Researchers at Lawrence Livermore National Laboratory (LLNL; Livermore, CA), led by physicist Brent Stuart, have shown that amplified ultrashort pulses deposit laser energy into the electrons of materials on a short time scale compared to the transfer time of this energy to the bulk of the material (either by electron-phonon coupling or thermal diffusion).2 This process forms a critical-density plasma that expands away from the surface, thereby achieving high ablation efficiency with negligible energy deposition to the remaining material either by heat or shock. Numerous groups worldwide are actively exploring both the fundamental science and practical implementation of these advantages of ultrafast machining.
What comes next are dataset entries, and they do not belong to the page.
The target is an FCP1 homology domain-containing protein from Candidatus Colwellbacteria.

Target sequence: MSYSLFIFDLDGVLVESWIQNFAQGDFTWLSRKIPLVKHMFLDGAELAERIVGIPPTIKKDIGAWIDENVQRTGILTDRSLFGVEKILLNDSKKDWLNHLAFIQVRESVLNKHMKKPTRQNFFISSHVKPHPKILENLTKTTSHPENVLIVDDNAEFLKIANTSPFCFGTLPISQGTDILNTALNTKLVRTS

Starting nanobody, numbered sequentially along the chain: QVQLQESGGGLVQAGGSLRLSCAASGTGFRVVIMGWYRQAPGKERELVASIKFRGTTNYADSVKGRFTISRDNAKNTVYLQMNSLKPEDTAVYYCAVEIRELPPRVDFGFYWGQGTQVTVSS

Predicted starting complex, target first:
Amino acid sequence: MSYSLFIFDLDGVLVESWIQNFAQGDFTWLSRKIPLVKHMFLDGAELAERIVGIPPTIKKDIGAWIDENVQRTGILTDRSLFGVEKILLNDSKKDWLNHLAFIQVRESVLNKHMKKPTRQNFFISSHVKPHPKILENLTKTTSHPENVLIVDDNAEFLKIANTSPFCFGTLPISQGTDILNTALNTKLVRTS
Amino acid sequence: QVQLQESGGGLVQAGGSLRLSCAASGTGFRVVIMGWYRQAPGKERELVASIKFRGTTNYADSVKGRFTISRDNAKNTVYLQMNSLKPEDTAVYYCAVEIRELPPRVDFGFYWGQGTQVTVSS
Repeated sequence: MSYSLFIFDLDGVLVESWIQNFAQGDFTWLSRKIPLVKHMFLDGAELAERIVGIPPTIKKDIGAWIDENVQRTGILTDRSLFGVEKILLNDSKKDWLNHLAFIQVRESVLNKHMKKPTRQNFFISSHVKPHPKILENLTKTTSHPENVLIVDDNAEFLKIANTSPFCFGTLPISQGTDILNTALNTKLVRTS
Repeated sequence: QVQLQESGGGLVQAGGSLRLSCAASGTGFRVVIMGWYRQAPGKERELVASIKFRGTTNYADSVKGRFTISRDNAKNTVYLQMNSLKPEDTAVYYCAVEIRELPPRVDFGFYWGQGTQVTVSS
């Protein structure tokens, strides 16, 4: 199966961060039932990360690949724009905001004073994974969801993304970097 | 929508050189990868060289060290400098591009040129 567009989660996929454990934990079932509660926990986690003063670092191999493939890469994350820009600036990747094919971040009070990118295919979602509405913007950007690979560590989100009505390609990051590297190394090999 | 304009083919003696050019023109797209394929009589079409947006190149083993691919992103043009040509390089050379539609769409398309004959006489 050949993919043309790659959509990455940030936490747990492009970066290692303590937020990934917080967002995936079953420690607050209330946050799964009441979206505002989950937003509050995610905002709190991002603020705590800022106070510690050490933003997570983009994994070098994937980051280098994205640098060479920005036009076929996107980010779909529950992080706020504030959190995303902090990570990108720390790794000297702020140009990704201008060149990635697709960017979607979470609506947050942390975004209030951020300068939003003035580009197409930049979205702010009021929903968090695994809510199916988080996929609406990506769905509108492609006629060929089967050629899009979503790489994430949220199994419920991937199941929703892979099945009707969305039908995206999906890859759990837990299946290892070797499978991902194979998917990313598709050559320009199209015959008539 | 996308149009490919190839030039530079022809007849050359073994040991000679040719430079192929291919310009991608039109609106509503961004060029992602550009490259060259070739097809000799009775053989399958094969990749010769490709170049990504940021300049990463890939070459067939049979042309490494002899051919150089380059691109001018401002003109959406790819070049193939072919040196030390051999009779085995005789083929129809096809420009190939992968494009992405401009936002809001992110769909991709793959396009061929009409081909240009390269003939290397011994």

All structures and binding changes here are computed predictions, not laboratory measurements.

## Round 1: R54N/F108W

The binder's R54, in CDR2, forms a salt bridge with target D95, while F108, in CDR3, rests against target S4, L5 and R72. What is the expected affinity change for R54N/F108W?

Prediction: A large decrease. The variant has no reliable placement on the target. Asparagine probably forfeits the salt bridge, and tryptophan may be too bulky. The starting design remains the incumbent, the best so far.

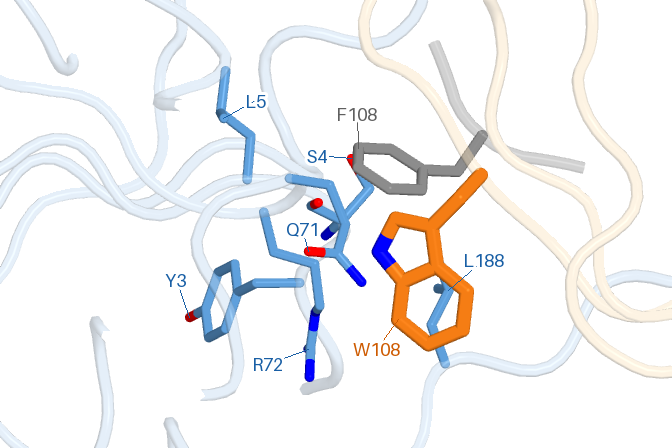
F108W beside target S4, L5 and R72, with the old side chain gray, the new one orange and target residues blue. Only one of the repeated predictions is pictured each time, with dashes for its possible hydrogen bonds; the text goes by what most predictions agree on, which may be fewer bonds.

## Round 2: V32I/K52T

A dramatic example of the advantages of machining with ultrafast lasers is the safe cutting of high explosives such as LX-16 and pressed TNT. Femtosecond pulses remove approximately 3 µm of material per pulse and impart negligible shock to the explosive. Analysis of waste products reveals no thermally induced ignition. Pulses of 600-ps duration, on the other hand, quickly melt and partially ignite high explosives (see Fig. 3).

Medical Applications
Potential medical applications for ultrafast lasers are numerous and include heart and spinal surgery. In some diseased hearts the vascular system develops blockages that prevent oxygenated blood from reaching the heart muscle. These blockages are not always surgically repairable. In such cases a procedure called transmyocardial revascularization (TMR) is used to deliver oxygenated blood to the heart muscle. In this technique, numerous small-diameter holes are drilled through the heart muscle to connect it directly to the inner heart chambers that contain oxygenated blood. These holes spur the formation of new vessels which help increase blood flow in the ischemic heart muscle

In the past, TMR has been conducted using CO2, holmium, and excimer lasers. However, researchers at LLNL have shown that there are significant advantages to using the output of an amplified ultrafast laser for this application.3 "We have found that we can cut with shorter than 10-ps pulses from a Ti:sapphire laser," says John Marion of the LLNL team. "[We can] drill tiny holes of less than 150 ?m in diameter without thermal or mechanical damage to surrounding tissues."

Ultrafast lasers also appear ideally suited to spinal surgery, where extreme precision is required to remove bone mass that is impinging into nerve openings. Currently, mechanical drilling is used for this purpose. However, an ultrafast laser coupled with a diagnostic system invented at LLNL has proven more precise in cutting bony mass without disturbing soft nerve tissue. This new system analyzes the luminescence of the plasma generated by ablation of tissue. By monitoring the calcium signal, it determines whether the laser is cutting bone (high signal) or nerve (low signal). When the calcium signal drops, the laser is instantly shut off to prevent the surgeon from accidentally cutting nerve tissue. Both clinical treatments and diagnostic techniques based on ultrafast laser pulses are likely to emerge in the near future. o

REFERENCES

  1. 1. R. J. Stoner et al., Proc. SPIE 3269, 104 (1998).
  2. 2. B. C. Stuart, H. T. Nguyen, and M.D. Perry, "Femtosecond Laser Materials Processing," Proc. SPIE 3616 (1999).
  3. 3. J. E. Marion and B-M. Kim, "Medical Applications of Ultrashort Pulse Lasers," Proc. SPIE 3616 (1999).